Earlier the article was edited to remove all but the not very appropriate Java example, with the claim that other examples were available in the external links. Later, the external links were removed as being link spam. So as a result of two quality improvement efforts, the quality went way down. Either non-spam links need to be added, or former links restored (I looked briefly and there was useful information/example code to be had without having to buy anything), or multiple language examples need to be included. I prefer the latter, as different languages have different features which dramatically affect what patterns are needed, how useful they are, etc. Saying "Wikipedia is not a programming manual" is kind of missing the point - different human languages cover the same page, because different humans think in different languages. The same goes for programming languages - if you want everyone reading the article to understand it, you either need a universal and probably not "real" programming language, or you need multiple real languages. Jodawi (talk) 21:05, 16 July 2011 (UTC)Reply

Self, Javascript edit

Javascript is today's most popular programming language, and that makes it the flagship of prototypal inheritance patterns. Javascript gleaned the pattern from Self. So I corroborate the above points regarding language citations and examples. To include a sample implementation in Java is nearly non-sensical... to provide that sample *alone* is just ridiculous. To wit: http://twitter.com/#!/emjayess/status/92640484299780096 emjayess (talk) 17:48, 17 July 2011 (UTC)Reply

UML class and sequence diagram edit

I would like to share the following UML diagrams I have published on Design Patterns Open Online Learning. Your comments are welcomed!

 
A sample UML class and sequence diagram for the Prototype design pattern.

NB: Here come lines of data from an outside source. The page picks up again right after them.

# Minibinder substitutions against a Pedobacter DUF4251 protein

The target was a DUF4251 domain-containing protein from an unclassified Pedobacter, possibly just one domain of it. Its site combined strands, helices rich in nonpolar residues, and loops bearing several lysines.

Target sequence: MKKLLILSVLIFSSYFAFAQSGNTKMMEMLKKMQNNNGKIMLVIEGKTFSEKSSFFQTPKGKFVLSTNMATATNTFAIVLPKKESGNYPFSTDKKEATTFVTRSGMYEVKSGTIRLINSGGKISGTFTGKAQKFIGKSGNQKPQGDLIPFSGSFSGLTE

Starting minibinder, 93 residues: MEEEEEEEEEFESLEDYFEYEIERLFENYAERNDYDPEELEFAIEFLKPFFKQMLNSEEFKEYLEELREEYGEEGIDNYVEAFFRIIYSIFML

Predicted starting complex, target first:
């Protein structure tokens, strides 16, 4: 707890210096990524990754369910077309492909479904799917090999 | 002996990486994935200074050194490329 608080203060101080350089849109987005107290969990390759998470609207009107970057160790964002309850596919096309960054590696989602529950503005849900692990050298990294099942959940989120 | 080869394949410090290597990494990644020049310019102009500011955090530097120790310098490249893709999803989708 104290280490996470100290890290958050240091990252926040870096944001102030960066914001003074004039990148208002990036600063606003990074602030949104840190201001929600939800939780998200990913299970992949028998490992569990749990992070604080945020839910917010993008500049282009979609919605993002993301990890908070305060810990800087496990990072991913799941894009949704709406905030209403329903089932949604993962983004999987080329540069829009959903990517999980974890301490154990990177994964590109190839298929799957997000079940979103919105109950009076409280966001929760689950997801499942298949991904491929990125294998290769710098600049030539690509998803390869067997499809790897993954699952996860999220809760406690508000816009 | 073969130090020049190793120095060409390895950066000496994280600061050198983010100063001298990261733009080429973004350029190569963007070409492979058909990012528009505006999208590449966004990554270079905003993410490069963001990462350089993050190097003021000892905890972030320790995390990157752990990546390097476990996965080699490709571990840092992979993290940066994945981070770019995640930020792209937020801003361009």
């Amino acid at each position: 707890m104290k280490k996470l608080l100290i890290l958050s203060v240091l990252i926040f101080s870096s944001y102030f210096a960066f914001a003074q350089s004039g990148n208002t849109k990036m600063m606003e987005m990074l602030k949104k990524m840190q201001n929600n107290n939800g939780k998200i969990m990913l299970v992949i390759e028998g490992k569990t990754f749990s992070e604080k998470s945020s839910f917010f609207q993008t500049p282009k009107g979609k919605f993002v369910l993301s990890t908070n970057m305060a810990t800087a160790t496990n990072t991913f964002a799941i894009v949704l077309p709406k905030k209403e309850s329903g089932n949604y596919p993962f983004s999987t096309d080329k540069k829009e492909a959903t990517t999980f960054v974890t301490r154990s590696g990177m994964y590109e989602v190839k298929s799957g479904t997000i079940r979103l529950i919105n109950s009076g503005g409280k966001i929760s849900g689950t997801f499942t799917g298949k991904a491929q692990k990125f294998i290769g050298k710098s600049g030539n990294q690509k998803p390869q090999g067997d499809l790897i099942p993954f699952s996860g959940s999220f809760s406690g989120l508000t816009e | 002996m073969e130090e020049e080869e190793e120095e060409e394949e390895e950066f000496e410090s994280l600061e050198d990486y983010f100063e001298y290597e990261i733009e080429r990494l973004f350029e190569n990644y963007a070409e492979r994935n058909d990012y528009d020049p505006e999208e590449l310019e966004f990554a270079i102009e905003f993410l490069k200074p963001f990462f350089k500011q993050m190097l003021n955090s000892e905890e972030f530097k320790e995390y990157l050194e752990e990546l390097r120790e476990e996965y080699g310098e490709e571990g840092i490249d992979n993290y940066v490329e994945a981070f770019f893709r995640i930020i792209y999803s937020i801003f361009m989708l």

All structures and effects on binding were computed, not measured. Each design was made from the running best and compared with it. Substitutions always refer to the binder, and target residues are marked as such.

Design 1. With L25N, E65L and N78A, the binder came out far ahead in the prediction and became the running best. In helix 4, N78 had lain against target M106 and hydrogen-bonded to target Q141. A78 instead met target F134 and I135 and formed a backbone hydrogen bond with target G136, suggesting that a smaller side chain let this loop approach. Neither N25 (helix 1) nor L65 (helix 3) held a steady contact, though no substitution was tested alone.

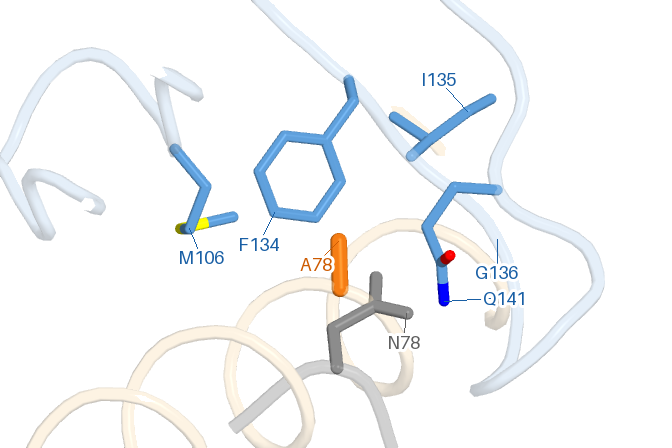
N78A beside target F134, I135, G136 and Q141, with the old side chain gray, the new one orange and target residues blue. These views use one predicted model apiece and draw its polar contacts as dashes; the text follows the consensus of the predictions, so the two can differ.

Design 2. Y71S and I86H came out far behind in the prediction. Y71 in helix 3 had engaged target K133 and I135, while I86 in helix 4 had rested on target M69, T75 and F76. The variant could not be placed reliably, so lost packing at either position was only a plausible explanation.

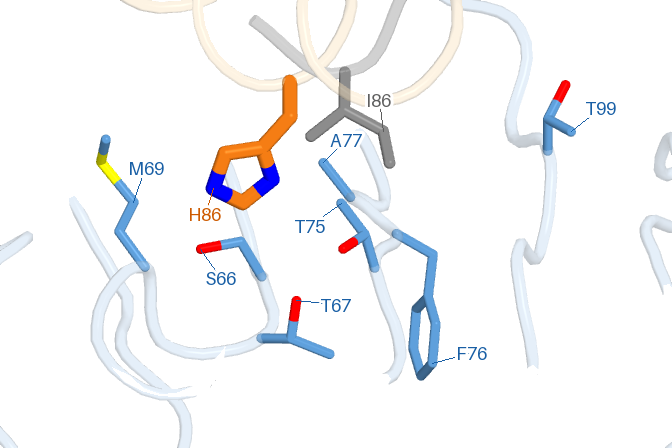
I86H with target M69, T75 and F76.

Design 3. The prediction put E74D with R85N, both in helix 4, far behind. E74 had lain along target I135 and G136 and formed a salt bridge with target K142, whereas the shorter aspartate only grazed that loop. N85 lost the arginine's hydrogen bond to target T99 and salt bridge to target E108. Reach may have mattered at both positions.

In the above UML class diagram, the Client class that requires a Product object doesn't instantiate the Product1 class directly. Instead, the Client refers to the Prototype interface for cloning an object. The Product1 class implements the Prototype interface by creating a copy of itself.
The UML sequence diagram shows the run-time interactions: The Client object calls clone() on a prototype:Product1 object, which creates and returns a copy of itself (a product:Product1 object).